- Genre: Documentary
- Based on: Spoorloos by KRO-NCRV
- Presented by: Davina McCall Nicky Campbell
- Country of origin: United Kingdom
- Original language: English
- No. of series: 15 (Regular) 8 (What Happened Next) 6 (Born Without Trace) 1 (Switched at Birth) 1 (Shipped to Australia)
- No. of episodes: 91 (Regular) 25 (What Happened Next) 15 (Born Without Trace) 1 (Switched at Birth) 1 (Shipped to Australia)

Production
- Producers: Juliet Singer Thea Hickson
- Running time: 60 minutes (inc. adverts)
- Production company: Wall to Wall

Original release
- Network: ITV
- Release: 21 April 2011 – present

= Long Lost Family (British TV series) =

Long Lost Family is a British television series that has aired on ITV since 21 April 2011. The programme, which is presented by Davina McCall and Nicky Campbell, aims to reunite close relatives after years of separation. It is made by the production company Wall to Wall. Two other series have been produced as well, What Happened Next, a show revisiting some previous guests with updates, and Born Without Trace, a show aiming to help foundlings locate any of their biological family. A number of special episodes have been released as well. Long Lost Family is based on the Dutch series Spoorloos (Without a Trace), airing on NPO 1 from 1990 and made by KRO-NCRV.

==Background==
The series is based on the long running Dutch TV programme Spoorloos, which aired from 2 February 1990 to 11 December 2024 before being cancelled in February 2025 due to several reunion mismatches. Early Spoorloos shows included studio interviews with people who knew a missing person and ended with the missing person joining them in the studio. Later shows focused more on biological family reunions outside the studio with DNA matching done behind the scenes.
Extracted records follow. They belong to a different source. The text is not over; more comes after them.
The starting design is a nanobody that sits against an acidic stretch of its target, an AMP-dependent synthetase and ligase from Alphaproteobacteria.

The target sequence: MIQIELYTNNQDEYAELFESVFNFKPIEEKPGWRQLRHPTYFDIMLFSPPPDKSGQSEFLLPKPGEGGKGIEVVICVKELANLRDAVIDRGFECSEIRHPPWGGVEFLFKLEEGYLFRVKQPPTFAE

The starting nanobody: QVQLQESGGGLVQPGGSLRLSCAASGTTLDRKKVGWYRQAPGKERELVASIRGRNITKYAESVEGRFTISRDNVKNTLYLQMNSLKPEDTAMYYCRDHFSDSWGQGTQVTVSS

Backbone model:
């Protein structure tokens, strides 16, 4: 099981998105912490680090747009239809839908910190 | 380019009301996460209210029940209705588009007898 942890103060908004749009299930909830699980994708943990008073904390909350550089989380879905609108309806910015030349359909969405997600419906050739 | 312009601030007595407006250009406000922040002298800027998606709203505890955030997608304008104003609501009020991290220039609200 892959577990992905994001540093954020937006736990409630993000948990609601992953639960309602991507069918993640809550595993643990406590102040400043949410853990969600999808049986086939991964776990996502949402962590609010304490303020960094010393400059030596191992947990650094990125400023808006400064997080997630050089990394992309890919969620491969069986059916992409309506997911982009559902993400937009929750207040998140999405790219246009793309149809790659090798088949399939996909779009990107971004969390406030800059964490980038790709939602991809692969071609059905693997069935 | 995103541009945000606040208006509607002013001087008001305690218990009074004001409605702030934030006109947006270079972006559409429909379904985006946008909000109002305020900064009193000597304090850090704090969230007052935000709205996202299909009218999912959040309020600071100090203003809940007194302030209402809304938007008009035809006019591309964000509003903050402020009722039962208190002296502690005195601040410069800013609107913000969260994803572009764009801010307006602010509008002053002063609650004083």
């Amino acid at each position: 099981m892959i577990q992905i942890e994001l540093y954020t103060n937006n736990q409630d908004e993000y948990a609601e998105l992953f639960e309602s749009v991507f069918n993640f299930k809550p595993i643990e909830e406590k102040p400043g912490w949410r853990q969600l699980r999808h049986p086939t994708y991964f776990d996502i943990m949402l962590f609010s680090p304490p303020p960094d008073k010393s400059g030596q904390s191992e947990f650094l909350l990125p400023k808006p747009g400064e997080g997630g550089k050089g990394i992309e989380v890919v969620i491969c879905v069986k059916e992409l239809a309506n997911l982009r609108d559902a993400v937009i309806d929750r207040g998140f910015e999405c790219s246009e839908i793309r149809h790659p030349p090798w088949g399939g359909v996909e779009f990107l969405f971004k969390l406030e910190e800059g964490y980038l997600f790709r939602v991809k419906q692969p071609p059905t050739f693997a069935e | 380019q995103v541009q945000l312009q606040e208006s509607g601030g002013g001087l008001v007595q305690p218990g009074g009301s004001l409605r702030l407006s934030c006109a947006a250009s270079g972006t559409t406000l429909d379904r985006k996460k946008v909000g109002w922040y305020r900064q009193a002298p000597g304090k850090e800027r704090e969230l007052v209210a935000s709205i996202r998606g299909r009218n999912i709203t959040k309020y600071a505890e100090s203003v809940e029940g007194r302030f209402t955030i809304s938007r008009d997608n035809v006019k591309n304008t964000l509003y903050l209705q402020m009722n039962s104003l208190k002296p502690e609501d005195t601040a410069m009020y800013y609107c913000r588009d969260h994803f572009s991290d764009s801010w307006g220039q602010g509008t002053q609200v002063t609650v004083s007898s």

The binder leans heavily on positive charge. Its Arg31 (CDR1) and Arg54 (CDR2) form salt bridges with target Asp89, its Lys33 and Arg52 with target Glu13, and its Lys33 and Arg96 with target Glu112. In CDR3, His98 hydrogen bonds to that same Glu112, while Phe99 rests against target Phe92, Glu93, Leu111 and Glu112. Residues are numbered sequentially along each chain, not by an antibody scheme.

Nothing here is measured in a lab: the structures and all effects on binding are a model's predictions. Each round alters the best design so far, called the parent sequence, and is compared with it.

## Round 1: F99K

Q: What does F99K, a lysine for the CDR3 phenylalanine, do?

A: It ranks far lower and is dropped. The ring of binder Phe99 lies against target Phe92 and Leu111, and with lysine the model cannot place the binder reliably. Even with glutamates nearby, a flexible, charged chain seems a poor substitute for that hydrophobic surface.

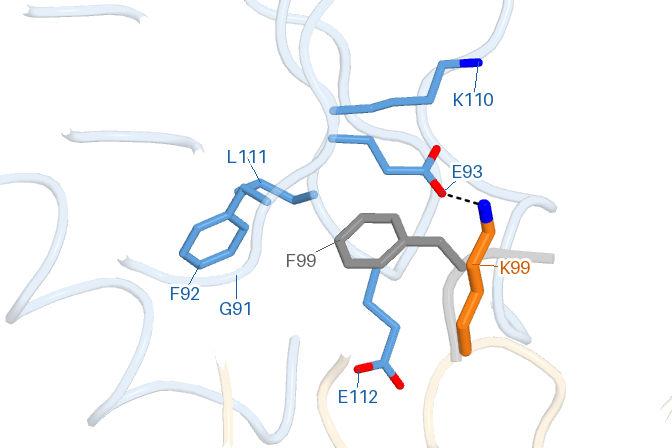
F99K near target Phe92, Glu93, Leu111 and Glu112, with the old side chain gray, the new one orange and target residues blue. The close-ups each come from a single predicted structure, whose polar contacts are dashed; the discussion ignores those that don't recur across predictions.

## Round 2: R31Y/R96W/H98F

The show led to several international versions:
- A Danish version called Sporløs, has aired 19 series since 1999.
- A Finnish version called Kadonneen jäljillä has been airing since 2009.
- A Norwegian version called Sporløs has been airing on TV 2 since 2010.
- The British version, called Long Lost Family, airing since April 2011.
- A Hungarian version aired on RTL, called Keresem a családom, was aired from 2015 to 2020.
- An Australian version (also Long Lost Family), hosted by Chrissie Swan and Anh Do, was screened for a single series on the Ten Network in 2016.
- A US version (also Long Lost Family), presented by Chris Jacobs and Lisa Joyner and sponsored by TLC and Ancestry.com, aired 6 series between 2016 and 2019.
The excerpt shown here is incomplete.